In learning about reducing a circuit's EMI emissions, I've learned the importance of a ground plane, in that it allows the current-return for an AC signal in an adjacent layer to flow directly under that signal's trace, due to that return-path having the lowest inductance due to the smallest loop area, which also consequently reduces EMI.
What I'm now wondering is, what if something gets in between the two layers in question? Particularly, what if I have a power plane or power traces in between my signal trace and the ground plane which allows its current-return?
I've learned that the return current may in fact (confusingly) hop between ground and power planes by any decoupling capacitors along the way. See here. This doesn't sound quite ideal, so I'm considering not having a power plane at all, and instead simply running power traces where I need them. However, I'm wondering whether anything bad will happen if I run a power trace on a layer between an AC signal and its return path. Consider this example, crudely depicted:
Firstly, will the presence of the (yellow) power line disrupt the depicted current return path?
And secondly, perhaps more worryingly, the yellow power trace is travelling directly through the "loop" formed between my trace (red) and its current return path on the GND layer, presumably then being subjected to the resulting field (electro-magnetic?) that occurs within this loop.
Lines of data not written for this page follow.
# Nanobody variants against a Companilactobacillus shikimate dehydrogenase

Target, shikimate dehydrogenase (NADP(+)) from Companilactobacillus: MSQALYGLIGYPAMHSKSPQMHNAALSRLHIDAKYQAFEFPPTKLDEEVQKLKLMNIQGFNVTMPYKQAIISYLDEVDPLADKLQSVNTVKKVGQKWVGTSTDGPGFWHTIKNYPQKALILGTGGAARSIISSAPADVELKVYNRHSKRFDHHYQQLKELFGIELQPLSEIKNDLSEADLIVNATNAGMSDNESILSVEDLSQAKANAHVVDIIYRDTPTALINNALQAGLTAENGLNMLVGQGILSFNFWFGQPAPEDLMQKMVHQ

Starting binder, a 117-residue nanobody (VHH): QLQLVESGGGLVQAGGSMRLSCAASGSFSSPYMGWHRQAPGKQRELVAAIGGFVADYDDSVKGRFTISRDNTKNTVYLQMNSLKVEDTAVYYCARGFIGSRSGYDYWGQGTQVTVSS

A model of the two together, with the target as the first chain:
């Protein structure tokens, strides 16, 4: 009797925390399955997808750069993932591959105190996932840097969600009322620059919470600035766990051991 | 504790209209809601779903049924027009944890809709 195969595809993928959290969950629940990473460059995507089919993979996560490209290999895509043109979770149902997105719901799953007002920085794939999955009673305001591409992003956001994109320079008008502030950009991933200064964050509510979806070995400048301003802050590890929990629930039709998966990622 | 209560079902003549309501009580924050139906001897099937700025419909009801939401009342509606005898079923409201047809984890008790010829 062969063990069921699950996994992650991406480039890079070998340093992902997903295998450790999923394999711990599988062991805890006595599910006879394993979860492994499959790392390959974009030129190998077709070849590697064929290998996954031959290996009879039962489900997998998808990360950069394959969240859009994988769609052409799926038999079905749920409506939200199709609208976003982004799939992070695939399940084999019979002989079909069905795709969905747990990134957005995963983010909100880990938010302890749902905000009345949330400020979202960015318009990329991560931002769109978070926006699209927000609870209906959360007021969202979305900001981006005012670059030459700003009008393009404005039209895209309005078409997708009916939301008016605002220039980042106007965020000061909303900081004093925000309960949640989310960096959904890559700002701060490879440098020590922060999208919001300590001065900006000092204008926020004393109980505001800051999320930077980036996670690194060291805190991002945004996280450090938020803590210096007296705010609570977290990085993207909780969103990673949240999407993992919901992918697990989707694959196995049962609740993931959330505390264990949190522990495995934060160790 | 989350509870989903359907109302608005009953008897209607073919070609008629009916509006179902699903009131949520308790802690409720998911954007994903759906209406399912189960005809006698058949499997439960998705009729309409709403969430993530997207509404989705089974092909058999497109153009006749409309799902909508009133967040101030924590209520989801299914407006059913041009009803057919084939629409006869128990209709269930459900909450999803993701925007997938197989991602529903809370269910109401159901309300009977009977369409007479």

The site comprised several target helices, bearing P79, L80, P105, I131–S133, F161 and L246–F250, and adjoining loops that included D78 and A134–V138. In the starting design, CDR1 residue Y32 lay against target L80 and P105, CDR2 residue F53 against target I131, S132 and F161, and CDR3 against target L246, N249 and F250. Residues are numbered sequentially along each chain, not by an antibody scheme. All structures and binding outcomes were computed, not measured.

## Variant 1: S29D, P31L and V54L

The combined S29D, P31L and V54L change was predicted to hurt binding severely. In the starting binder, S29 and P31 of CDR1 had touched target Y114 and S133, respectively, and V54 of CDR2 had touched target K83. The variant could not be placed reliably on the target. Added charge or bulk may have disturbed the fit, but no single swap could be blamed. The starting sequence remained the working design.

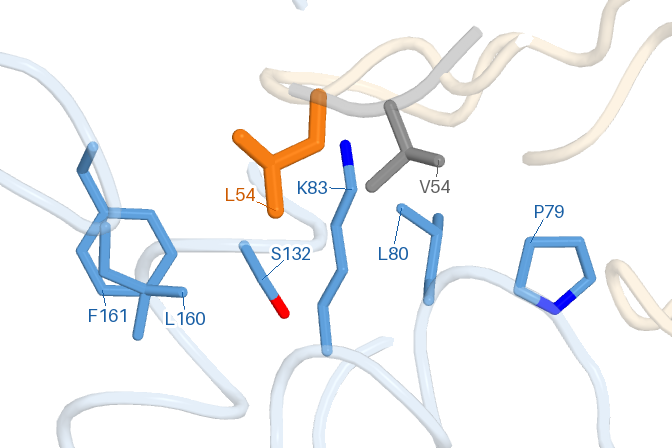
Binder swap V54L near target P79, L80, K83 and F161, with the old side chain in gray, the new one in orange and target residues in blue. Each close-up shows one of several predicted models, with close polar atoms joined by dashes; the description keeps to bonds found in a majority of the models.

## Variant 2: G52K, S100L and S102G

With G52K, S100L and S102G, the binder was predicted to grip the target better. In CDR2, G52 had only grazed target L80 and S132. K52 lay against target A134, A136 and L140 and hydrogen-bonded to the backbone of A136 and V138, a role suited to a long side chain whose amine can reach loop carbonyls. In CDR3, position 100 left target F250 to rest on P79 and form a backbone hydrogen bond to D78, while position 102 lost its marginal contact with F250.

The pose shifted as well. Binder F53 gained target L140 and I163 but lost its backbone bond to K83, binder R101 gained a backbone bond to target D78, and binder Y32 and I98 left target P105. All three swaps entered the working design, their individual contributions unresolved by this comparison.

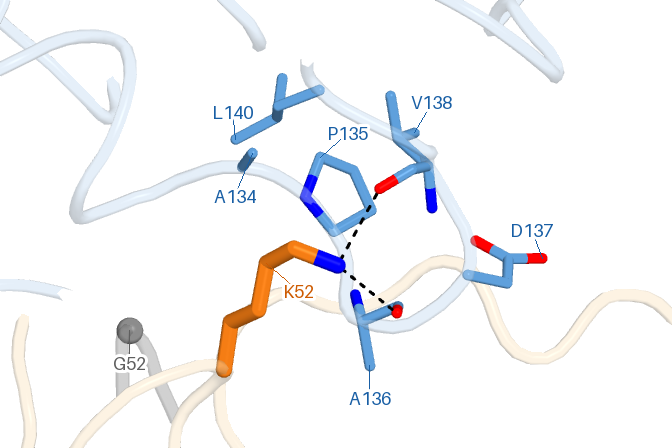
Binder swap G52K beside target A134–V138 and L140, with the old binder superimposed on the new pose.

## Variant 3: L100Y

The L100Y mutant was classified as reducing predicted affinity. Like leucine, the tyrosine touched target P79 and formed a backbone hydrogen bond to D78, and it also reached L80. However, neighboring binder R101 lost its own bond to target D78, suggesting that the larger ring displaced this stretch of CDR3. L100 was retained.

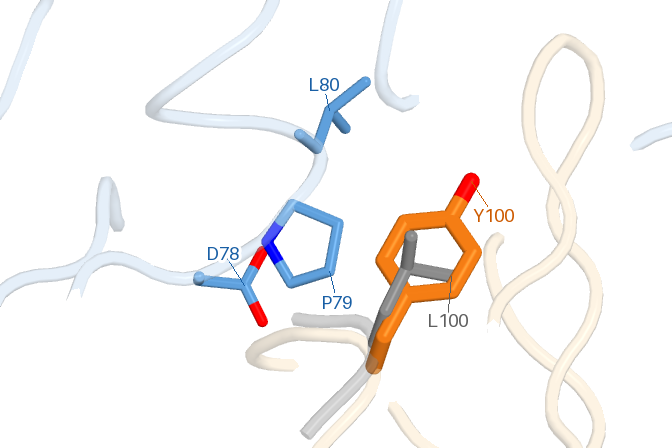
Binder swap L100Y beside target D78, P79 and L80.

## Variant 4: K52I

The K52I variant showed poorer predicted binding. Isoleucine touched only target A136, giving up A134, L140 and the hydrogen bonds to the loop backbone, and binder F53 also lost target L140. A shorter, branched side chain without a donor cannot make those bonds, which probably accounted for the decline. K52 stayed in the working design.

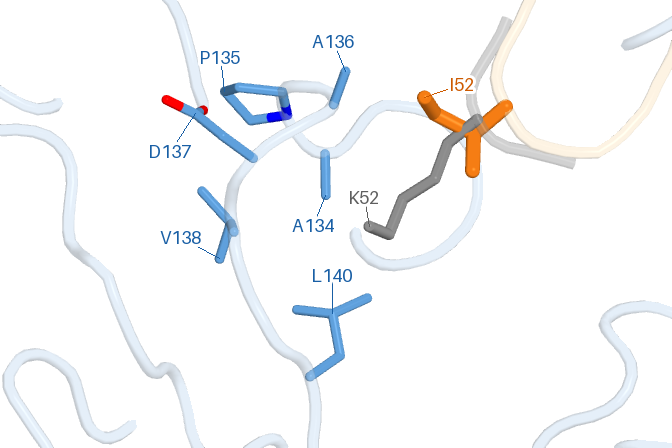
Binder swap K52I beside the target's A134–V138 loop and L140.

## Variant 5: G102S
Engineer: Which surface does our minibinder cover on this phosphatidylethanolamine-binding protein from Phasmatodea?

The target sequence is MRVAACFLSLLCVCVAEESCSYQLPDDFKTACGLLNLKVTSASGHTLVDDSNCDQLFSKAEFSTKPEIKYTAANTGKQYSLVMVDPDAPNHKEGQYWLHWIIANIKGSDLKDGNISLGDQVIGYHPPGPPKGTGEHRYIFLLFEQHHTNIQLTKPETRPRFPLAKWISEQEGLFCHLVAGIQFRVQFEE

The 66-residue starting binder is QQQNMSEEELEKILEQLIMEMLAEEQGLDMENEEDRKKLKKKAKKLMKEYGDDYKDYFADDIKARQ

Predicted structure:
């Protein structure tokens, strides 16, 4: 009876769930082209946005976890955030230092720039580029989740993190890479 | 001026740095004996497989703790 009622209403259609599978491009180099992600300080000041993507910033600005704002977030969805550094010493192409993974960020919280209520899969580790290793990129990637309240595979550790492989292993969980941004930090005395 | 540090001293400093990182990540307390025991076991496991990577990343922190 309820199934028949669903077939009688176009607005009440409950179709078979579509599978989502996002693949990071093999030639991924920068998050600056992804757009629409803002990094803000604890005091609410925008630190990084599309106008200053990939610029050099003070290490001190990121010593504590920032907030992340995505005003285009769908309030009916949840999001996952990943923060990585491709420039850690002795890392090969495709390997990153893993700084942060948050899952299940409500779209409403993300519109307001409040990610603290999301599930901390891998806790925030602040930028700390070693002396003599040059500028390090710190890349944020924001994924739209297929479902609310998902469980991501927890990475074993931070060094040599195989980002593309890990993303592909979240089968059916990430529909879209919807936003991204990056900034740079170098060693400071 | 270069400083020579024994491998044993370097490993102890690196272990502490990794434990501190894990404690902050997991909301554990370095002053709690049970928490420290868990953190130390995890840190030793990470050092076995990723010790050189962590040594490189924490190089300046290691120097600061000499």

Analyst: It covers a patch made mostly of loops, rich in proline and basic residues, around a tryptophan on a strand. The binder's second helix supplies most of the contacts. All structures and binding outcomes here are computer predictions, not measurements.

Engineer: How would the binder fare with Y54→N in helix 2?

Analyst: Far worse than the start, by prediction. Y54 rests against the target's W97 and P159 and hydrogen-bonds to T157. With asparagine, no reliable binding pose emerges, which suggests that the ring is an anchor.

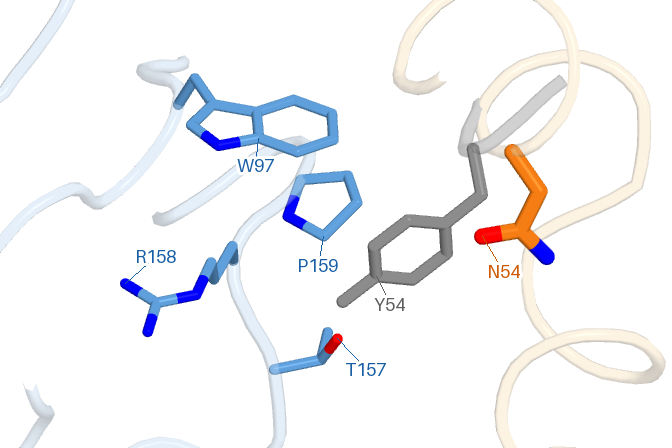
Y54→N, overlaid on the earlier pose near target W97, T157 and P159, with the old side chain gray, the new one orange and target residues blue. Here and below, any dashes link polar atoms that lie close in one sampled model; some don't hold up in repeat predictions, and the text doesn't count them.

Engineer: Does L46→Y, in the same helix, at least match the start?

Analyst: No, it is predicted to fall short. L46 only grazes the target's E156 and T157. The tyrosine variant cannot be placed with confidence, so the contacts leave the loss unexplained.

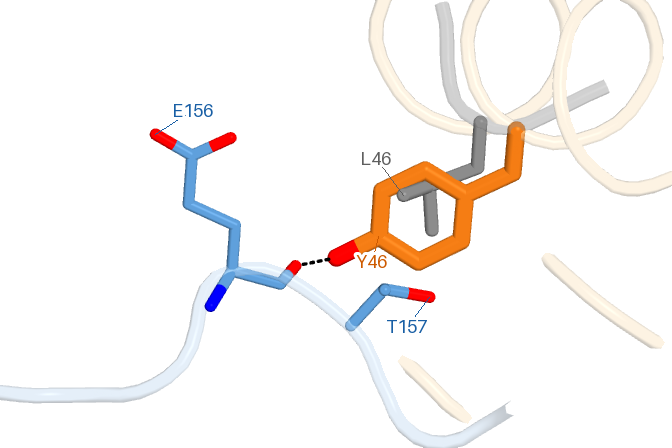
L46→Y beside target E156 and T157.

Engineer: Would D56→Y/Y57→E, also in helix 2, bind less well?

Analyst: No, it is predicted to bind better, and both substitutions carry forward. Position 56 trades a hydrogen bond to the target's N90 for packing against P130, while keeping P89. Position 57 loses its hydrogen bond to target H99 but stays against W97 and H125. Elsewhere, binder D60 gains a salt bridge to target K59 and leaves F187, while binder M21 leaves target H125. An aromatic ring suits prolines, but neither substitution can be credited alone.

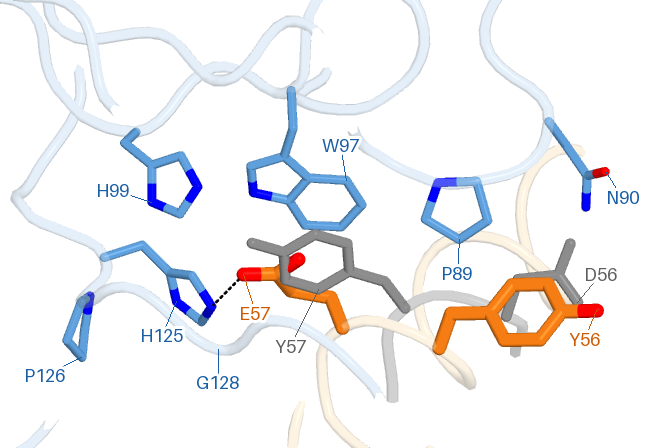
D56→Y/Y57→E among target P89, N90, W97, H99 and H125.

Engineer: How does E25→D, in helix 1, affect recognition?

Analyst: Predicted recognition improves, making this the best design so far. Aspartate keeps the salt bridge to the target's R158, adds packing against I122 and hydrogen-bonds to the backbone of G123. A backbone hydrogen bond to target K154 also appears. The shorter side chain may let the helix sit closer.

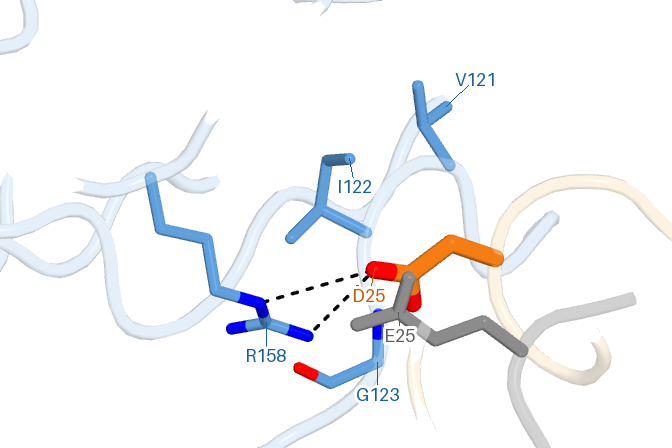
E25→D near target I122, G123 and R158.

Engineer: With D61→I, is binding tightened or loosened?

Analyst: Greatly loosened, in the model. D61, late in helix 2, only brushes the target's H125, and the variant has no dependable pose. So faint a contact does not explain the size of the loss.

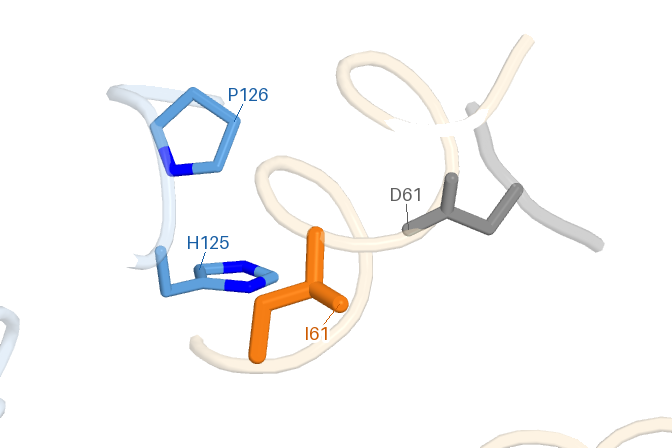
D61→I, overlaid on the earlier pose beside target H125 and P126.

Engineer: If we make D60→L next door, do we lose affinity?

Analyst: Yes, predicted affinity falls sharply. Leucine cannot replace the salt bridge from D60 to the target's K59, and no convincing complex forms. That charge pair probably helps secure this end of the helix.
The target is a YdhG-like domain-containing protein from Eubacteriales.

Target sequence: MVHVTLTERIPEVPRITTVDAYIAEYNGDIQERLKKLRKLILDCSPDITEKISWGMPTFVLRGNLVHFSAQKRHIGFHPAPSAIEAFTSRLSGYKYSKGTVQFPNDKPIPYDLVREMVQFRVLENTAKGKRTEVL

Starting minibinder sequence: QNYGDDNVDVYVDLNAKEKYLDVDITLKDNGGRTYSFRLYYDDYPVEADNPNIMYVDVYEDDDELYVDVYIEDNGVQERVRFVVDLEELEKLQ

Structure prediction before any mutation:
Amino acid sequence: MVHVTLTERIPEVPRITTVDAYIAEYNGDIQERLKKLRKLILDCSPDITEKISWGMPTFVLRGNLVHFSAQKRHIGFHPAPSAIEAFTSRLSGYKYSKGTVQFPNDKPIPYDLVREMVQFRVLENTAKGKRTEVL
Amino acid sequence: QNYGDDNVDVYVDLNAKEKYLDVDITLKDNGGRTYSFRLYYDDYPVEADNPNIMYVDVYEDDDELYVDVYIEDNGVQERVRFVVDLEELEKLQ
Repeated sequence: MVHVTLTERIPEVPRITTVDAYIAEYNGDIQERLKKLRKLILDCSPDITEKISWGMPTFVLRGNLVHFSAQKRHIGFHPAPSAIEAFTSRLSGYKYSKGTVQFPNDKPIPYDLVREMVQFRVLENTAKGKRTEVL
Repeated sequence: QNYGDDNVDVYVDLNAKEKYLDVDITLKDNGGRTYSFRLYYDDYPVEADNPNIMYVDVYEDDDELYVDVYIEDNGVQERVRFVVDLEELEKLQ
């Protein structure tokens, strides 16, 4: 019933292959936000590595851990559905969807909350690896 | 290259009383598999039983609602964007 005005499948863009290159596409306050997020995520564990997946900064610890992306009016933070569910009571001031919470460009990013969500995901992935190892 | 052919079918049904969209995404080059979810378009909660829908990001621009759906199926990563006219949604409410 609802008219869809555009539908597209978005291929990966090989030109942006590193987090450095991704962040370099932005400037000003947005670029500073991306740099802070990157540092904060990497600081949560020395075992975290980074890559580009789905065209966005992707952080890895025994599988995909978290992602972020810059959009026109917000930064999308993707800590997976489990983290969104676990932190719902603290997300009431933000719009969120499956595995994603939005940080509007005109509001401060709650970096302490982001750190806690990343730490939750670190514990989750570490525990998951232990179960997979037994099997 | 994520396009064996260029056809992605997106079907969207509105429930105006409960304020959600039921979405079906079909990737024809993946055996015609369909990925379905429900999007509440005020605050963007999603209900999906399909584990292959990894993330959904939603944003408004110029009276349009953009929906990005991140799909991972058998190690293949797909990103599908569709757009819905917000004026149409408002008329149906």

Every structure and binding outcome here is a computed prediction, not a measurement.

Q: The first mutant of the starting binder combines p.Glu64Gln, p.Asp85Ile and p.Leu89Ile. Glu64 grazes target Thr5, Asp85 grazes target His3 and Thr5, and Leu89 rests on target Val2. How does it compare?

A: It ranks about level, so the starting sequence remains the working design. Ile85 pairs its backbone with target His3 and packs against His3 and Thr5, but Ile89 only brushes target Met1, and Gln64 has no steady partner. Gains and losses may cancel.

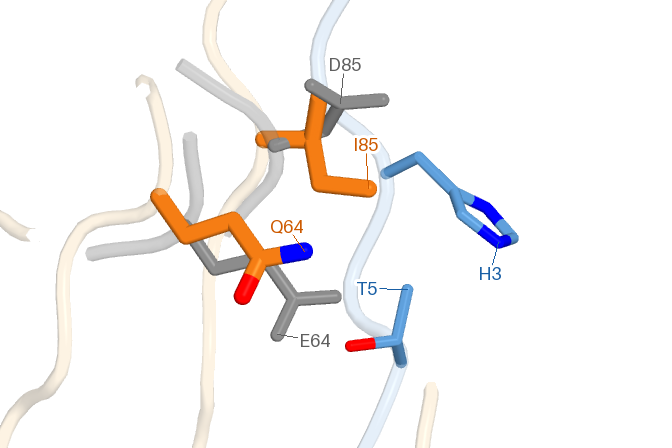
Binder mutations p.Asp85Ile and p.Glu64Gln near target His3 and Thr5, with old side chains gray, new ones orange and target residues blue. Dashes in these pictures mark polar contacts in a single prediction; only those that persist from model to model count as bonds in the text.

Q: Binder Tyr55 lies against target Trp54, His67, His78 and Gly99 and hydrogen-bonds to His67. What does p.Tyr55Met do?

Will that field then induce extra AC currents in the power trace?
Or is there a better way to route power – should I route it on the surface layers only, and have the inner layers as GND only?
Best Answer
A power plane is just as good a reference plane as a ground plane, and will serve as the reference plane/return path for its adjacent signal layer as its just as good an AC ground as the ground plane is -- so there's no reason to do the routing convolutions you describe.